Fans, foes weigh in on Blue Cross rules
Gilbert Chan
Sacramento Bee
In re-examining the agreement, Department of Managed Health Care officials spent five hours listening to a parade of speakers praise Blue Cross as a good corporate citizen or lambaste it as an industry powerhouse that puts profits before patient care during a Los Angeles hearing available to media statewide via a conference call.
Consumer activists and doctors accuse Blue Cross of reneging on promises made three years ago to win state approval of the $16.5 billion merger between its corporate parent -- WellPoint Health Networks Inc. -- and Indianapolis-based Anthem Inc.
The deal created the nation's largest health plan, with 34 million members and $60 billion in revenue. Blue Cross covers more than 8.3 million Californians.
"We're approaching the end of some of those merger commitments. The concerns expressed by the physician and hospital communities and our own concerns ... all have raised red flags that we must pay attention to," Cindy Ehnes, director of the Department of Managed Health Care, said in a telephone interview before the hearing.
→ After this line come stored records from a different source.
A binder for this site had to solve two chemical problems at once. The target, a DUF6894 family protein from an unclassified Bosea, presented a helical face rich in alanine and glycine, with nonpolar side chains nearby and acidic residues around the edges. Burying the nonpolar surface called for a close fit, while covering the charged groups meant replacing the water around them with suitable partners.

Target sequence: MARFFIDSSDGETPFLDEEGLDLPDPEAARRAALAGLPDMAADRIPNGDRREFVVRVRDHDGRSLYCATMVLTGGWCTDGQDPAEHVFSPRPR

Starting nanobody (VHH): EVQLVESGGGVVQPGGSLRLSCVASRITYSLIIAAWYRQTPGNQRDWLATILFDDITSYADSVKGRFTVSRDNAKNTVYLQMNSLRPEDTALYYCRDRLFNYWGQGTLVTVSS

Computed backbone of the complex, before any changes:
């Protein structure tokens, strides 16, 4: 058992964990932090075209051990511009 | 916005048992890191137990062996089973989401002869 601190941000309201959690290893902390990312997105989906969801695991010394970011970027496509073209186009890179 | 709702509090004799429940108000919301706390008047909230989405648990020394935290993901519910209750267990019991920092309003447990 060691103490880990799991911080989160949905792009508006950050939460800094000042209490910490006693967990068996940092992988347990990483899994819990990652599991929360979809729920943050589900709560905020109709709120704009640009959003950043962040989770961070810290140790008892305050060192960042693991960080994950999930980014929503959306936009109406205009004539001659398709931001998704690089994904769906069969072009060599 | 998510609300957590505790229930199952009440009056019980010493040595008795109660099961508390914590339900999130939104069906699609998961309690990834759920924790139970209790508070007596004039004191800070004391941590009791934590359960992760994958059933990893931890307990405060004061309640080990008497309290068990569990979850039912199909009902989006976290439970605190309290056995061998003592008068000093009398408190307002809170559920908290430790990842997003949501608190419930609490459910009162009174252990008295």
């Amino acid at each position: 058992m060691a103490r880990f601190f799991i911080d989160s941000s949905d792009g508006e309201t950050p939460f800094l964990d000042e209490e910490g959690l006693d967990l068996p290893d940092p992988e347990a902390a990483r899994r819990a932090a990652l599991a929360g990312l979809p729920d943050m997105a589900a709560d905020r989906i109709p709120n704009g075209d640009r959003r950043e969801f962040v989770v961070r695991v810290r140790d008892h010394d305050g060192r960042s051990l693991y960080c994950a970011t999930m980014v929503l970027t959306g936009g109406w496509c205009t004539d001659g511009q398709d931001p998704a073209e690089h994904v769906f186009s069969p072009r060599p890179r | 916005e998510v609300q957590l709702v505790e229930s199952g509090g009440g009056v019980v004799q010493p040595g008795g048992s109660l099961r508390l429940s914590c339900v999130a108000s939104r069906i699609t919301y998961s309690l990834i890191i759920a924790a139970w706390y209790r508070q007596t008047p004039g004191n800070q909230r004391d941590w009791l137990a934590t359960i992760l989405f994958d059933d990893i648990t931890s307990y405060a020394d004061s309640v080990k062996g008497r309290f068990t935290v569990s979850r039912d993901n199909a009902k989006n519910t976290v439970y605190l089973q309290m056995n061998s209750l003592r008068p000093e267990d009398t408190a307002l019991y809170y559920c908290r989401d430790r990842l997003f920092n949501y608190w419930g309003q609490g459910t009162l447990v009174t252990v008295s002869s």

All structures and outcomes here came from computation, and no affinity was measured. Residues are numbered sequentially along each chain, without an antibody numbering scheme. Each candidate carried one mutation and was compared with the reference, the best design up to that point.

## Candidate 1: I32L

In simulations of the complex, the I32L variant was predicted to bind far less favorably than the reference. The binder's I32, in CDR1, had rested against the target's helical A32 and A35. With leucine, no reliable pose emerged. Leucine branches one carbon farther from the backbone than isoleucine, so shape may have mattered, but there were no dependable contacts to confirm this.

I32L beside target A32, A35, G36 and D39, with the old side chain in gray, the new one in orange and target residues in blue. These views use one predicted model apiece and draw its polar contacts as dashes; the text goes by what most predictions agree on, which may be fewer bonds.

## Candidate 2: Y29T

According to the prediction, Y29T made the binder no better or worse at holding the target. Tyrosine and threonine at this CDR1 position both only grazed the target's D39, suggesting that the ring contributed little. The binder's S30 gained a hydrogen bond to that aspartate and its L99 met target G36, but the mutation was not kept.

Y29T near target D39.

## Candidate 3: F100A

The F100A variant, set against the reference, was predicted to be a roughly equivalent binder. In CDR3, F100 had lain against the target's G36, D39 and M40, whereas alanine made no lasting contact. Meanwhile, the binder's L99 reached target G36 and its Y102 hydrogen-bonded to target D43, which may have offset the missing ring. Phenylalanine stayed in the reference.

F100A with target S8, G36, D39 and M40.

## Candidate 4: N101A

Ehnes declined to speculate whether the state would push to extend a pact with Blue Cross that expires in November.
Since the merger, the state has received hundreds of complaints about Blue Cross business practices -- from claims handling to premium increases.
In March, the state fined Blue Cross $1 million for improperly dropping customers to avoid paying health claims.
Last month, the state Department of Insurance cited WellPoint's Blue Cross Life & Health unit for wrongfully revoking some policies for those with individual health plans. Regulators also are reviewing a $950 million revenue payment -- or dividend -- that Blue Cross sent to its corporate parent earlier this year.